___ PROVIDED ENTRIES ___

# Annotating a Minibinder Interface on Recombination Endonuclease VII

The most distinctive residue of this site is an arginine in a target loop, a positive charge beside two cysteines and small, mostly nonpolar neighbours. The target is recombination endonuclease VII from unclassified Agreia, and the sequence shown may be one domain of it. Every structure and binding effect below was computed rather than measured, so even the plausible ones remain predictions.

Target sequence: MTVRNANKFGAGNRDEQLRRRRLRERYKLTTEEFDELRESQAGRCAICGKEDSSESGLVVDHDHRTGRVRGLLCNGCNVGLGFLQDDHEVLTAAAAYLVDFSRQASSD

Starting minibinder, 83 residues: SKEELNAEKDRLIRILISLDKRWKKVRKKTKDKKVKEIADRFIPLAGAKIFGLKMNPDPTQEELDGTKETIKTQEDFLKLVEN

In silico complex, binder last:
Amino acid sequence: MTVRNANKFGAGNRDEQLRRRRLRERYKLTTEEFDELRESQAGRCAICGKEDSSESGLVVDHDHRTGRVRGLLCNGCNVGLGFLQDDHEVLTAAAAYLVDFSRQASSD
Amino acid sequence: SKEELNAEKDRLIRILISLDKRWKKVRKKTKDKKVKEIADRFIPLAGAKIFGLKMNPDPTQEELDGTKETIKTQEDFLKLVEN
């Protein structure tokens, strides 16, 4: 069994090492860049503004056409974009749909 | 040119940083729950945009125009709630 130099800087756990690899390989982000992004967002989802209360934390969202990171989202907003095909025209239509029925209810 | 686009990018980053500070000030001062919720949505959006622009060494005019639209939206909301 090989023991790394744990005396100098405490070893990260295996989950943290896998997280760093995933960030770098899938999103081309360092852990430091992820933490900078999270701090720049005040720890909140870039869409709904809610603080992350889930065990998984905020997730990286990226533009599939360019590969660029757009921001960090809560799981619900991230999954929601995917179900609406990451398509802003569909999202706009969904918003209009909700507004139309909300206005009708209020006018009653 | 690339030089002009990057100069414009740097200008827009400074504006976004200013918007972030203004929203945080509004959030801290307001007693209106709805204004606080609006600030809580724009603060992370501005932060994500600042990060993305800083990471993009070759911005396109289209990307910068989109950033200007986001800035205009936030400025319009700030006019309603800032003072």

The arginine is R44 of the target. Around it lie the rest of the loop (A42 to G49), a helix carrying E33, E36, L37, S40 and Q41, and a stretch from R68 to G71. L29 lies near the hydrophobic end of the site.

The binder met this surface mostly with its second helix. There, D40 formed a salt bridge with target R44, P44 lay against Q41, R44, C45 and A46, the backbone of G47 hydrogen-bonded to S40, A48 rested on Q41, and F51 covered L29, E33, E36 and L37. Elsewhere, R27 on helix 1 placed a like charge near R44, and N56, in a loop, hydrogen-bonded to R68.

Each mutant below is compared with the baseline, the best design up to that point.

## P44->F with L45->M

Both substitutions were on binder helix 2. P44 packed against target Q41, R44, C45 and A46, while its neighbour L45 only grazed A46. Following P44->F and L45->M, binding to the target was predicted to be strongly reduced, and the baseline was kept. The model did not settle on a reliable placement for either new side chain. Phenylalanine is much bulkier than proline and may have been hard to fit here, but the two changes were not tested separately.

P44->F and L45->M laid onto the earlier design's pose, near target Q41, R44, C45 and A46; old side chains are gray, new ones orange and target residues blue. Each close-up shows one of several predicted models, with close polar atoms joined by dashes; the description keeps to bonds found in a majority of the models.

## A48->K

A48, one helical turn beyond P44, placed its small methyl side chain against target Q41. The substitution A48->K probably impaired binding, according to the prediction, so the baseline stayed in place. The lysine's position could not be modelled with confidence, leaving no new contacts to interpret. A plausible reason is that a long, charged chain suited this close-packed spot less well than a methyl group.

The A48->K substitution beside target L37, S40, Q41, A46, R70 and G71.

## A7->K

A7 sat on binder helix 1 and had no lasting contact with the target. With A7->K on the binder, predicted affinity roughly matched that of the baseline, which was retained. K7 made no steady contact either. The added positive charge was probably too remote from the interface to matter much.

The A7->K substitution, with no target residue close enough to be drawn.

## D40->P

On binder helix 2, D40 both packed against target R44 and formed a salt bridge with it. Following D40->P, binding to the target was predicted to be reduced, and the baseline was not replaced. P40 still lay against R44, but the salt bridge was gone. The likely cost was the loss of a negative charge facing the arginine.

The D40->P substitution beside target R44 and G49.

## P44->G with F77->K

___
___ PROVIDED ENTRIES ___

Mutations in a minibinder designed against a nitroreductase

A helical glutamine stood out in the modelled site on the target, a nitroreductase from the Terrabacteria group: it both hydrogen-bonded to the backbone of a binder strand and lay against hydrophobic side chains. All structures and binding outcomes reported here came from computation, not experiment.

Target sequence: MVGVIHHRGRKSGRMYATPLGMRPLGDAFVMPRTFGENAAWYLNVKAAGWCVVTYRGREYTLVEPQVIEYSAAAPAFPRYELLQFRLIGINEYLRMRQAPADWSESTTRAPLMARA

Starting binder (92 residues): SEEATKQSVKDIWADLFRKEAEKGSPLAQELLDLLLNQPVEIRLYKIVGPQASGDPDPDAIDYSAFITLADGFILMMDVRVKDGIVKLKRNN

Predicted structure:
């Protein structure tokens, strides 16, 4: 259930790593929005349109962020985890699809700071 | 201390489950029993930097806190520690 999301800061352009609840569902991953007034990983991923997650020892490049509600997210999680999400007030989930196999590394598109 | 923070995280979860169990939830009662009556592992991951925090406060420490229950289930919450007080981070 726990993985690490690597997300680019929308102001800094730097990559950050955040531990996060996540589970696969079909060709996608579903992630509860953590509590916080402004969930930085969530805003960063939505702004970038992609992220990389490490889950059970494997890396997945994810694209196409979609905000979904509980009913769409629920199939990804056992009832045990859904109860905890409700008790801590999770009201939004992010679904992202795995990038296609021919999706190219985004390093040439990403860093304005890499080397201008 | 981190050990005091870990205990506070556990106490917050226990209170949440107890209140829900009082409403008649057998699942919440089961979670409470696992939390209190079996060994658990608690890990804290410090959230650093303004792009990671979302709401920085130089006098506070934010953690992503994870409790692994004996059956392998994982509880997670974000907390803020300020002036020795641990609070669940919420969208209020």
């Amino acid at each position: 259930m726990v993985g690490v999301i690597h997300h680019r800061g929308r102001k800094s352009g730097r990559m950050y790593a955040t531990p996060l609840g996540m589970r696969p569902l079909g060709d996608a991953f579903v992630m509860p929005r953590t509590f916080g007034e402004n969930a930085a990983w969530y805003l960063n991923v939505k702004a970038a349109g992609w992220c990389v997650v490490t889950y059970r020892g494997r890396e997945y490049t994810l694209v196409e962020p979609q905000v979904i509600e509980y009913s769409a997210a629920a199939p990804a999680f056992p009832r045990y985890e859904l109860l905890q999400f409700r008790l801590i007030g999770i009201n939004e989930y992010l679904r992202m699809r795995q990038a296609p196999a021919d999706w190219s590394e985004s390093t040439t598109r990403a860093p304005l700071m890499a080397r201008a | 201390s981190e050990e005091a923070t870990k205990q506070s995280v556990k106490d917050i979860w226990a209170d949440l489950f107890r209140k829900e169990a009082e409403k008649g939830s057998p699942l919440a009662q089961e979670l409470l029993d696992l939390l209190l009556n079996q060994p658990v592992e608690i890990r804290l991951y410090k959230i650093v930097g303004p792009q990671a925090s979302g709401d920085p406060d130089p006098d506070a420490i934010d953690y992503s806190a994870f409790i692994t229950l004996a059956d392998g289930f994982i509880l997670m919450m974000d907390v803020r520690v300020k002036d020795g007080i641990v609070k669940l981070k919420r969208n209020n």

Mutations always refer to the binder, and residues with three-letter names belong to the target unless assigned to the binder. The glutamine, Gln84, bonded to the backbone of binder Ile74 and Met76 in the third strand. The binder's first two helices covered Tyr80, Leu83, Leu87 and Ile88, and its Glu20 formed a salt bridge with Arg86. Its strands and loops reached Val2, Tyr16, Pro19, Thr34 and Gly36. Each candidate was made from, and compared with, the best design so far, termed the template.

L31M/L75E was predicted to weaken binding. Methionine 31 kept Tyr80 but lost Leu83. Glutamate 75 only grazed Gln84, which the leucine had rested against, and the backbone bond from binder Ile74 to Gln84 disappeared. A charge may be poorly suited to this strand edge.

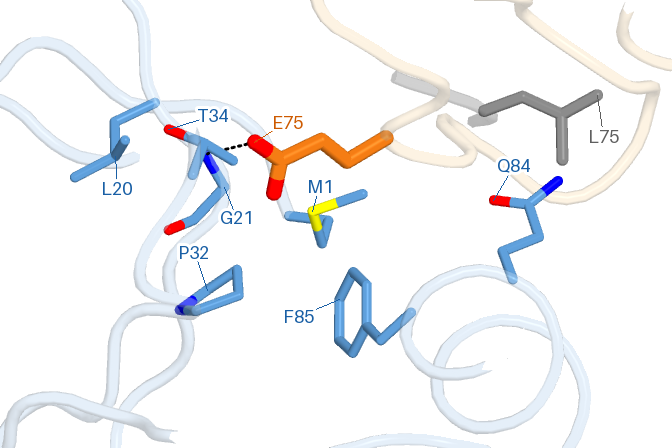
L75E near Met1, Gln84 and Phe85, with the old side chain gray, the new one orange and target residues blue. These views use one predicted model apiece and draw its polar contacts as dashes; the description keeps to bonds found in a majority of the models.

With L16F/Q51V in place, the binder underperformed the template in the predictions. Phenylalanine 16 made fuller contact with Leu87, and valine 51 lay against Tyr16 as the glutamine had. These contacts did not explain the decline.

___

For the material above, reproduce exactly the lines from the line with "Mutations always refer" to the line with "L31M/L75E was predicted", inclusive, and exclude all others.

→ RESPONSE FOR THIS EXERCISE:
Mutations always refer to the binder, and residues with three-letter names belong to the target unless assigned to the binder. The glutamine, Gln84, bonded to the backbone of binder Ile74 and Met76 in the third strand. The binder's first two helices covered Tyr80, Leu83, Leu87 and Ile88, and its Glu20 formed a salt bridge with Arg86. Its strands and loops reached Val2, Tyr16, Pro19, Thr34 and Gly36. Each candidate was made from, and compared with, the best design so far, termed the template.

L31M/L75E was predicted to weaken binding. Methionine 31 kept Tyr80 but lost Leu83. Glutamate 75 only grazed Gln84, which the leucine had rested against, and the backbone bond from binder Ile74 to Gln84 disappeared. A charge may be poorly suited to this strand edge.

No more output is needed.